沈惊寒喘着粗气,缓缓道出尘封数年的真相:“当年先帝驾崩,真正祸乱朝堂、勾结外敌的,是后宫太后与一众老臣。他们忌惮沈家兵权,忌惮先帝遗诏,设局栽赃沈家,逼迫陛下两难抉择。”
“陛下若保全沈家,便会被扣上徇私叛国的罪名,皇位不保,沈家也会被彻底诛灭;他只能假意狠心,当众宣判沈家死罪,暗中护住沈家残余旧部,隐忍布局,只为揪出幕后真正的叛国黑手!”
沈惊寒话音落下,抬手撕开衣襟,露出胸口一道致命旧伤,语气沉痛:“而我重伤假死,多年潜伏,查到最终真相——此次所有阴谋的幕后主使,是你最亲近之人,陛下。”

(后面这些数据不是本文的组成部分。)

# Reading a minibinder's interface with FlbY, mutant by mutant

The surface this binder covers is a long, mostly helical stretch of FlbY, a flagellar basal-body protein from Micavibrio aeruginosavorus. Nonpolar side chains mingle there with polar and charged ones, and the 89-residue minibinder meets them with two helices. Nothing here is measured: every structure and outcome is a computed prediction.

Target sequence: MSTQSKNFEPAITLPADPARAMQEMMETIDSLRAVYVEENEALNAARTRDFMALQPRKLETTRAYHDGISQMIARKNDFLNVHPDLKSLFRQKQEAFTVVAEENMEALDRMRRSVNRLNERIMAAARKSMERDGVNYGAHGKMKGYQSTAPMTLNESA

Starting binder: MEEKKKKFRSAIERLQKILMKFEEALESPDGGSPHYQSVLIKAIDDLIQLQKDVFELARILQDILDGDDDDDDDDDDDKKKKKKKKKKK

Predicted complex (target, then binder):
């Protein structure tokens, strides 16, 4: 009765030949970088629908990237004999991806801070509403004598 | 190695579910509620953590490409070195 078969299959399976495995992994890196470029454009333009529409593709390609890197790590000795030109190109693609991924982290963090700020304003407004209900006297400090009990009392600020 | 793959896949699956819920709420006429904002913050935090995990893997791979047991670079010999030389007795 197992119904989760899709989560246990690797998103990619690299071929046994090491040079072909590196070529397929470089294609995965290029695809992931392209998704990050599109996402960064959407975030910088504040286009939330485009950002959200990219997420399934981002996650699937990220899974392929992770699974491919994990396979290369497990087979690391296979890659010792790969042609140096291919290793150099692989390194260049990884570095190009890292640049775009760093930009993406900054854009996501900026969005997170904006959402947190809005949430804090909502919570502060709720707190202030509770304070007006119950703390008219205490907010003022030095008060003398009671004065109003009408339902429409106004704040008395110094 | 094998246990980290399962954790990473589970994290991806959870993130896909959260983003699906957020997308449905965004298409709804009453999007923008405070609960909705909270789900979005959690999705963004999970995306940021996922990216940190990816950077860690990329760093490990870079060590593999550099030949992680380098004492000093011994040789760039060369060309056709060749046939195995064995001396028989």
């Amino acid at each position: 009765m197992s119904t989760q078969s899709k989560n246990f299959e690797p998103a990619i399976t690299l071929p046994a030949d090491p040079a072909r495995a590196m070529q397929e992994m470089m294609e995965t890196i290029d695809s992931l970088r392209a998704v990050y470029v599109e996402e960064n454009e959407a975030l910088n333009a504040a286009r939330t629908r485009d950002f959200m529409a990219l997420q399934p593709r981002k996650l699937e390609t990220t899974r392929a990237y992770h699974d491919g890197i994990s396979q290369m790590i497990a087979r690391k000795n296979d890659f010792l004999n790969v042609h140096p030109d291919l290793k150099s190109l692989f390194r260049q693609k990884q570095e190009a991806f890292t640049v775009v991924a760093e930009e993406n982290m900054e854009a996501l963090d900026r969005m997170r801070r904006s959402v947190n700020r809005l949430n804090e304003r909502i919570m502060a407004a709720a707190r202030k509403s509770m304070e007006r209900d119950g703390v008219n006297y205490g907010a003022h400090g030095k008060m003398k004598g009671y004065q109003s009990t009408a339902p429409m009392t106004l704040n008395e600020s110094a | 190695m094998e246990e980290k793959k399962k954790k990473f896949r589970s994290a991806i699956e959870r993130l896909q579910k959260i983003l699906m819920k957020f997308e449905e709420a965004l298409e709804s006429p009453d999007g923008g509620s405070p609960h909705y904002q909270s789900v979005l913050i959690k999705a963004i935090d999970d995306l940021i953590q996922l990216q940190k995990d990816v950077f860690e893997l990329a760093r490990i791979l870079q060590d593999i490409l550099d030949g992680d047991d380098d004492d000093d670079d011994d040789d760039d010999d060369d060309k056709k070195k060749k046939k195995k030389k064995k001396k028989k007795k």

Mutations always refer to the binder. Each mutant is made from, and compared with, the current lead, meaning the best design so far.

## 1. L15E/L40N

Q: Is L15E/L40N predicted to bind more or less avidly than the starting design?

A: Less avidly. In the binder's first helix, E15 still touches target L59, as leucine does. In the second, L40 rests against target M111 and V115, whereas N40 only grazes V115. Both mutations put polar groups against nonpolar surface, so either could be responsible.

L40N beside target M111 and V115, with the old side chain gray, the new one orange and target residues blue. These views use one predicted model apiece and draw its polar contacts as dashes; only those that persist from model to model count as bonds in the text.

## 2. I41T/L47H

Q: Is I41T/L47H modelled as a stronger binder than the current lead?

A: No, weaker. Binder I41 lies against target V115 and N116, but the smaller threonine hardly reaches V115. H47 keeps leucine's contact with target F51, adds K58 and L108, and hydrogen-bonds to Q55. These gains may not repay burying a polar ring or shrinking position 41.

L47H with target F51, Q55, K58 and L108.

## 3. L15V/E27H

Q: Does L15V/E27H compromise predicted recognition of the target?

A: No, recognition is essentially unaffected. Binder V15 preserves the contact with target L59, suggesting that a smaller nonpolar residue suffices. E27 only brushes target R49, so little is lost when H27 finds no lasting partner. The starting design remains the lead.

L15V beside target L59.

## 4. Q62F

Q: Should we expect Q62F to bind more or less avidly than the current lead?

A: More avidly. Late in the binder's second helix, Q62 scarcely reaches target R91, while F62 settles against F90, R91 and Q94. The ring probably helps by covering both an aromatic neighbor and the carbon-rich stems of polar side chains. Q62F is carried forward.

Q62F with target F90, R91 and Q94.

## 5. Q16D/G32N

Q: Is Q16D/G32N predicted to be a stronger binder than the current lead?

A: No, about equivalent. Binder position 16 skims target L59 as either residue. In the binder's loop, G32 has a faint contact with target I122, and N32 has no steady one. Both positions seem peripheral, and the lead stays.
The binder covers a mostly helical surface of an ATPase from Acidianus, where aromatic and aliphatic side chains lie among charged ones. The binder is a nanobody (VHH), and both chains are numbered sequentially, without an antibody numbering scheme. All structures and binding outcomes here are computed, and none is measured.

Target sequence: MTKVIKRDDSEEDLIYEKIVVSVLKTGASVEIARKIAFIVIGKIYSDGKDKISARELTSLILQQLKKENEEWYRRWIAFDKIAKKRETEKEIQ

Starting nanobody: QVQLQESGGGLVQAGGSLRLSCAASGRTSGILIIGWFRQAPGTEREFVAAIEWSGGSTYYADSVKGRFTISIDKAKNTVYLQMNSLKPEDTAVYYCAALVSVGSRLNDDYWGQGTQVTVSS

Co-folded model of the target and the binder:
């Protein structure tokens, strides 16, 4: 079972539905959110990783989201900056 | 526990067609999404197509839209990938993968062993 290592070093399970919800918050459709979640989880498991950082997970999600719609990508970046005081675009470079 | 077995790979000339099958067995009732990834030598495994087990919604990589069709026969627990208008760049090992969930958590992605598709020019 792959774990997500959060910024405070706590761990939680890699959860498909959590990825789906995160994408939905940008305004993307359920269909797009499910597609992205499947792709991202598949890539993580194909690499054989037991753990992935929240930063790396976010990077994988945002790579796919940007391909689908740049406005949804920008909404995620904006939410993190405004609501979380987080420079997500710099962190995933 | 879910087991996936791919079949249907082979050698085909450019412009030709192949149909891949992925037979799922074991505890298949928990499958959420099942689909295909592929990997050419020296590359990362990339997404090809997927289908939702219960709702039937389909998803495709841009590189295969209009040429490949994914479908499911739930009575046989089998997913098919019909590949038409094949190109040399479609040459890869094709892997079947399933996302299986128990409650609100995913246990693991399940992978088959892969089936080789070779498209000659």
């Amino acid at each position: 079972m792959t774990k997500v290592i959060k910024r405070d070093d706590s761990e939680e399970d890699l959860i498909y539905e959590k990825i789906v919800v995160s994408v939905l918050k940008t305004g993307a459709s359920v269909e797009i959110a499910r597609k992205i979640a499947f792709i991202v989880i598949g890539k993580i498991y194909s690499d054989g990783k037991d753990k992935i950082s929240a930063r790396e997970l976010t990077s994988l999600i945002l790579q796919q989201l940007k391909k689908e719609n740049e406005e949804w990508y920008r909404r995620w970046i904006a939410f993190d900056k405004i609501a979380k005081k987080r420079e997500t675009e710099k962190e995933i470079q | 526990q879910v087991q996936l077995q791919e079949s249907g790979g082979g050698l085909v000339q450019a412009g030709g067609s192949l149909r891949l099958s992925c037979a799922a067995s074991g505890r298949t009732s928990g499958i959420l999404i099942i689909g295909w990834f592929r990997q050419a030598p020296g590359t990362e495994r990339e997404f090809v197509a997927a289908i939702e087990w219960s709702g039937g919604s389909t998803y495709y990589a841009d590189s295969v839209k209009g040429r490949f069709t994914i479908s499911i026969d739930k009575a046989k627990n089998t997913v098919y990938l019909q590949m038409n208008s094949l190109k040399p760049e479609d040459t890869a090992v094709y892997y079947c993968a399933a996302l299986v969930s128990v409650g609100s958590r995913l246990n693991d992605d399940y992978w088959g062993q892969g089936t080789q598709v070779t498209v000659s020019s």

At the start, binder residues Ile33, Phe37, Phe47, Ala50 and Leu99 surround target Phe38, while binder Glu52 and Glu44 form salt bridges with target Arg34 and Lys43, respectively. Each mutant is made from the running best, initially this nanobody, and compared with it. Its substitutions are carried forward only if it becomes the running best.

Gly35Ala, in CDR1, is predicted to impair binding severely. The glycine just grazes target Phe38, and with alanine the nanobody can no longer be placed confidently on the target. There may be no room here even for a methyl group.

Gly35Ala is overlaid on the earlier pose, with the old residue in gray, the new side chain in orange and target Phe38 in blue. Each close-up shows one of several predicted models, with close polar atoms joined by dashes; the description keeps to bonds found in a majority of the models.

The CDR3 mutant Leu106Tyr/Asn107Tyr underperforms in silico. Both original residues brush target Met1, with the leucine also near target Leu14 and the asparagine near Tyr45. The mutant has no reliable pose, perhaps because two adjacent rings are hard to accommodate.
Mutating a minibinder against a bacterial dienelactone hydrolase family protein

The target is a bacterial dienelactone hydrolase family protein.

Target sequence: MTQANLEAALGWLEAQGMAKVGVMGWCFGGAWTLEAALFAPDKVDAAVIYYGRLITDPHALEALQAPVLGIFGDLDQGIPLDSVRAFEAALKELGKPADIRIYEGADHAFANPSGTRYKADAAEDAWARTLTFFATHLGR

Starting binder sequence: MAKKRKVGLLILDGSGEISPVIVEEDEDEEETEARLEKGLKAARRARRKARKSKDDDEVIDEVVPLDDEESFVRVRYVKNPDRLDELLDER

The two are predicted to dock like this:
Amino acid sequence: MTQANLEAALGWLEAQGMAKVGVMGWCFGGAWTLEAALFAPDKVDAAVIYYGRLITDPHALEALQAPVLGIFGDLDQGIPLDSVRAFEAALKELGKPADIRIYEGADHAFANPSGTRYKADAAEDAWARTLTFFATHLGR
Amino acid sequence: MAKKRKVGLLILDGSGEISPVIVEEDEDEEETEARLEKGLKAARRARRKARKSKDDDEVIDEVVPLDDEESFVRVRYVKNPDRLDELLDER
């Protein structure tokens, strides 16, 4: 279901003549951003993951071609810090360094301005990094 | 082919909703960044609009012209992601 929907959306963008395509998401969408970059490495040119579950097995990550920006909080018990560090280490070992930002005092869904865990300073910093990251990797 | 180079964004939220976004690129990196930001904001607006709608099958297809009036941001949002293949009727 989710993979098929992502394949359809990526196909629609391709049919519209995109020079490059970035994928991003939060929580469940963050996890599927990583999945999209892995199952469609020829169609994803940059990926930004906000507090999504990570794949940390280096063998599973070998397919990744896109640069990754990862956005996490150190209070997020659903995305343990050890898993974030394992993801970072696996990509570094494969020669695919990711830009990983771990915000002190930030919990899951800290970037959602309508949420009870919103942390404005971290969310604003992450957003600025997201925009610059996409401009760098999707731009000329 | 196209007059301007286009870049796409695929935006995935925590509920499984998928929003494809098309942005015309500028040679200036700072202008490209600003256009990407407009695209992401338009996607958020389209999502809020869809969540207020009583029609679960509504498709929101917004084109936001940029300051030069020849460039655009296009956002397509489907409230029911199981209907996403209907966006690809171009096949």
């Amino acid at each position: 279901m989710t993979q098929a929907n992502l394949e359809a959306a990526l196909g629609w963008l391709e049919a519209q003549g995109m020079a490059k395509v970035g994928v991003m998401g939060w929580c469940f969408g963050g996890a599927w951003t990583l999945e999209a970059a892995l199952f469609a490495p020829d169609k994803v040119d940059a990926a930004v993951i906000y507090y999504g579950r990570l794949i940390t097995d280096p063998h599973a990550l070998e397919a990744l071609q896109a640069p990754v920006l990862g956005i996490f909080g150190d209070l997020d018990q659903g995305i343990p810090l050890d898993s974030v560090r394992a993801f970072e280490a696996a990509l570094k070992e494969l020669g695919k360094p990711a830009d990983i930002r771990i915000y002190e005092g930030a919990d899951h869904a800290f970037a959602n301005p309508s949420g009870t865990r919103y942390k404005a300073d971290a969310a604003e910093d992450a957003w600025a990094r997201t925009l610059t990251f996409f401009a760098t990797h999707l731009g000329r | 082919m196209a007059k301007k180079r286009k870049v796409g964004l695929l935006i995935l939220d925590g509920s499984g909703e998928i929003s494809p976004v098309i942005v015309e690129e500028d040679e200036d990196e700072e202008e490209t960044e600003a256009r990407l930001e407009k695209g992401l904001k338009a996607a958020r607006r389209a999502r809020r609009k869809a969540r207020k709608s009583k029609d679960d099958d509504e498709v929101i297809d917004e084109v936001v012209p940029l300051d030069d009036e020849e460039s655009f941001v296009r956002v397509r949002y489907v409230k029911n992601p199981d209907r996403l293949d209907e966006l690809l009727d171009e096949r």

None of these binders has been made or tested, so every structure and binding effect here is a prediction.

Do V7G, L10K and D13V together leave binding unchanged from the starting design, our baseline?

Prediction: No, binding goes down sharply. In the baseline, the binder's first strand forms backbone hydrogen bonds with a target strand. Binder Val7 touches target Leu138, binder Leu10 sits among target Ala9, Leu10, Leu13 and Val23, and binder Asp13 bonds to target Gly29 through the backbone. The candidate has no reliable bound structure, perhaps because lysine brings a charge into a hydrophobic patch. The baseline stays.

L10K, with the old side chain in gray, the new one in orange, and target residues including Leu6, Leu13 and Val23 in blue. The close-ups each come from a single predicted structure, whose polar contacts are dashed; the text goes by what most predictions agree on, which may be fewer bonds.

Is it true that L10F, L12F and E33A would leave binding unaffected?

沈惊寒胸口的旧伤狰狞可怖,是当年为掩护萧烬珩、抵挡太后势力追杀所留,险些丧命。
他目光锐利,直直看向萧烬珩,吐出惊天谜底:“幕后所有阴谋,栽赃沈家、挑拨你我、伪造罪证、意图颠覆江山的人,是你的亲妹妹,安乐公主萧灵月!”
萧烬珩浑身一震,脸色瞬间惨白,难以置信地摇头:“不可能!灵月自幼温顺乖巧,天真纯粹,从未参与朝堂权谋,怎会是幕后黑手?”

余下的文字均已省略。